[WHAT THE EXERCISE ASKS]:
Please copy out each line of the entries in which "minibinder" appears.

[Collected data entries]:
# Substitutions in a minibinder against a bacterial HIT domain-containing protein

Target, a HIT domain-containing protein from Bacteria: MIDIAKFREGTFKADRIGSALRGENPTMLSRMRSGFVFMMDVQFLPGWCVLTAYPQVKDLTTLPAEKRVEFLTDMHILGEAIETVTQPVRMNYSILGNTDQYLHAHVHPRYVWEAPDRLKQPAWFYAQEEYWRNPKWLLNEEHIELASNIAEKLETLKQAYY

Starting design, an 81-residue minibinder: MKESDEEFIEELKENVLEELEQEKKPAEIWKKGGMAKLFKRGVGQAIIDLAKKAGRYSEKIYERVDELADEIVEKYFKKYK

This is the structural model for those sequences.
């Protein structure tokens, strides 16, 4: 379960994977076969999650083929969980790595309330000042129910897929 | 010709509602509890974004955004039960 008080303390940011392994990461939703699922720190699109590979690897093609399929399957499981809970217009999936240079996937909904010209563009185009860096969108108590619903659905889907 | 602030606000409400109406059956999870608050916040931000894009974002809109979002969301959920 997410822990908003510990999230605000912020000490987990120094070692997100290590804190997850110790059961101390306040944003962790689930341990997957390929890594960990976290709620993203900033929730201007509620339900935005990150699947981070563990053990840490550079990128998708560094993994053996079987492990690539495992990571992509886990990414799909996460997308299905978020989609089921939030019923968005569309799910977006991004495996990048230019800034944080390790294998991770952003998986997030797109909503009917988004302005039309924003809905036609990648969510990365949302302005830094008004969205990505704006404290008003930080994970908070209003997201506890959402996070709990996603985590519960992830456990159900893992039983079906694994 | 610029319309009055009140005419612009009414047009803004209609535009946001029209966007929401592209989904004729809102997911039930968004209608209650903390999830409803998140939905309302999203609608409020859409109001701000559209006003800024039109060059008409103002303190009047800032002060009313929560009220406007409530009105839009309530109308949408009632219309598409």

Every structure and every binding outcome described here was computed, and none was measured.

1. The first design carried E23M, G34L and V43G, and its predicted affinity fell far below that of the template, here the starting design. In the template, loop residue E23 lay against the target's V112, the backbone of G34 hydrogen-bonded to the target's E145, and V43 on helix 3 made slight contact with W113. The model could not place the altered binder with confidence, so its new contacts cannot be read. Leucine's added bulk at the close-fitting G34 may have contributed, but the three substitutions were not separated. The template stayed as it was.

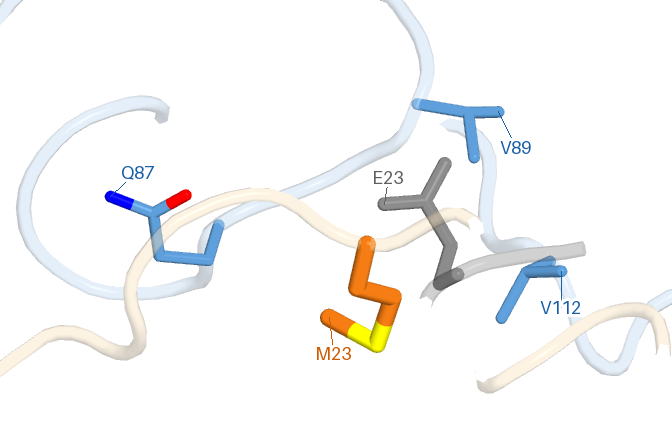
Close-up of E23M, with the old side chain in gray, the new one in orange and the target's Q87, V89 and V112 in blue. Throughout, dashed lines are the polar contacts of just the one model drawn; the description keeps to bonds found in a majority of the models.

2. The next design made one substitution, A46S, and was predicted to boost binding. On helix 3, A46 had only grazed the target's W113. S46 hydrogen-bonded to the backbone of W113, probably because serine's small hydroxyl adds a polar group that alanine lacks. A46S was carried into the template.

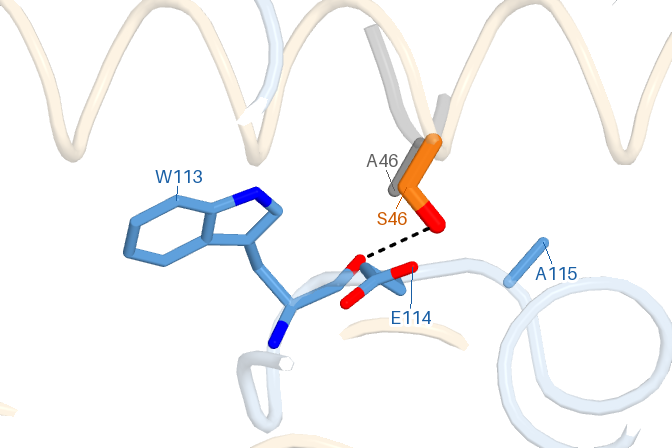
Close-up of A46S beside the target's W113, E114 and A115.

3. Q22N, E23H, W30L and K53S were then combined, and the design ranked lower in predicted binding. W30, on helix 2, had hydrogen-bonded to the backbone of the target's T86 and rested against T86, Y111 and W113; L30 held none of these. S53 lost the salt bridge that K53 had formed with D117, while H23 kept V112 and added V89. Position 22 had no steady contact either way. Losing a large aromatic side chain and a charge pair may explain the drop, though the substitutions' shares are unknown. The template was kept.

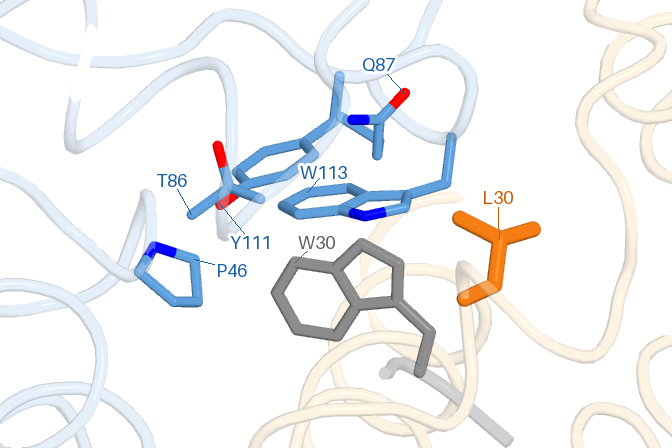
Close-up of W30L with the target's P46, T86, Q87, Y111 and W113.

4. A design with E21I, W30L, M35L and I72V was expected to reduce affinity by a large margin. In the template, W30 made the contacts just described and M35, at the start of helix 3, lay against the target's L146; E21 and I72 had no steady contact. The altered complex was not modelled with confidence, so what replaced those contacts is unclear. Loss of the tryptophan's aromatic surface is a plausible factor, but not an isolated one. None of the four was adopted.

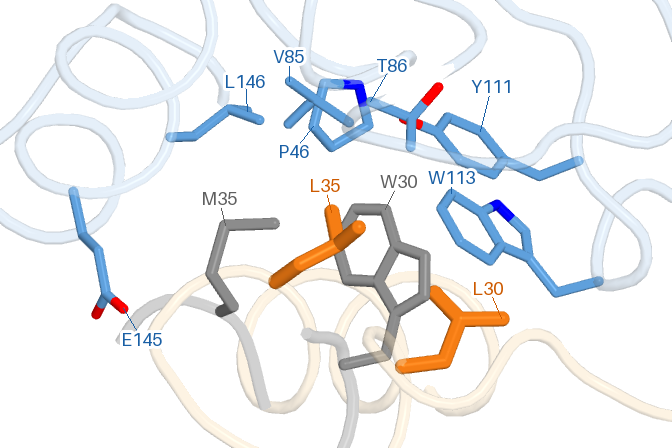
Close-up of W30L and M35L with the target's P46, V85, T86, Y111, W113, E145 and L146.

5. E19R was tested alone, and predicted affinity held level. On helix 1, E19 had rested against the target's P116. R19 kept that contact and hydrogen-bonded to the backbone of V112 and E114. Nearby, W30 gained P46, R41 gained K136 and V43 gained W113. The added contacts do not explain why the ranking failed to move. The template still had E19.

[FINISHED EXERCISE]:
# Substitutions in a minibinder against a bacterial HIT domain-containing protein
Starting design, an 81-residue minibinder: MKESDEEFIEELKENVLEELEQEKKPAEIWKKGGMAKLFKRGVGQAIIDLAKKAGRYSEKIYERVDELADEIVEKYFKKYK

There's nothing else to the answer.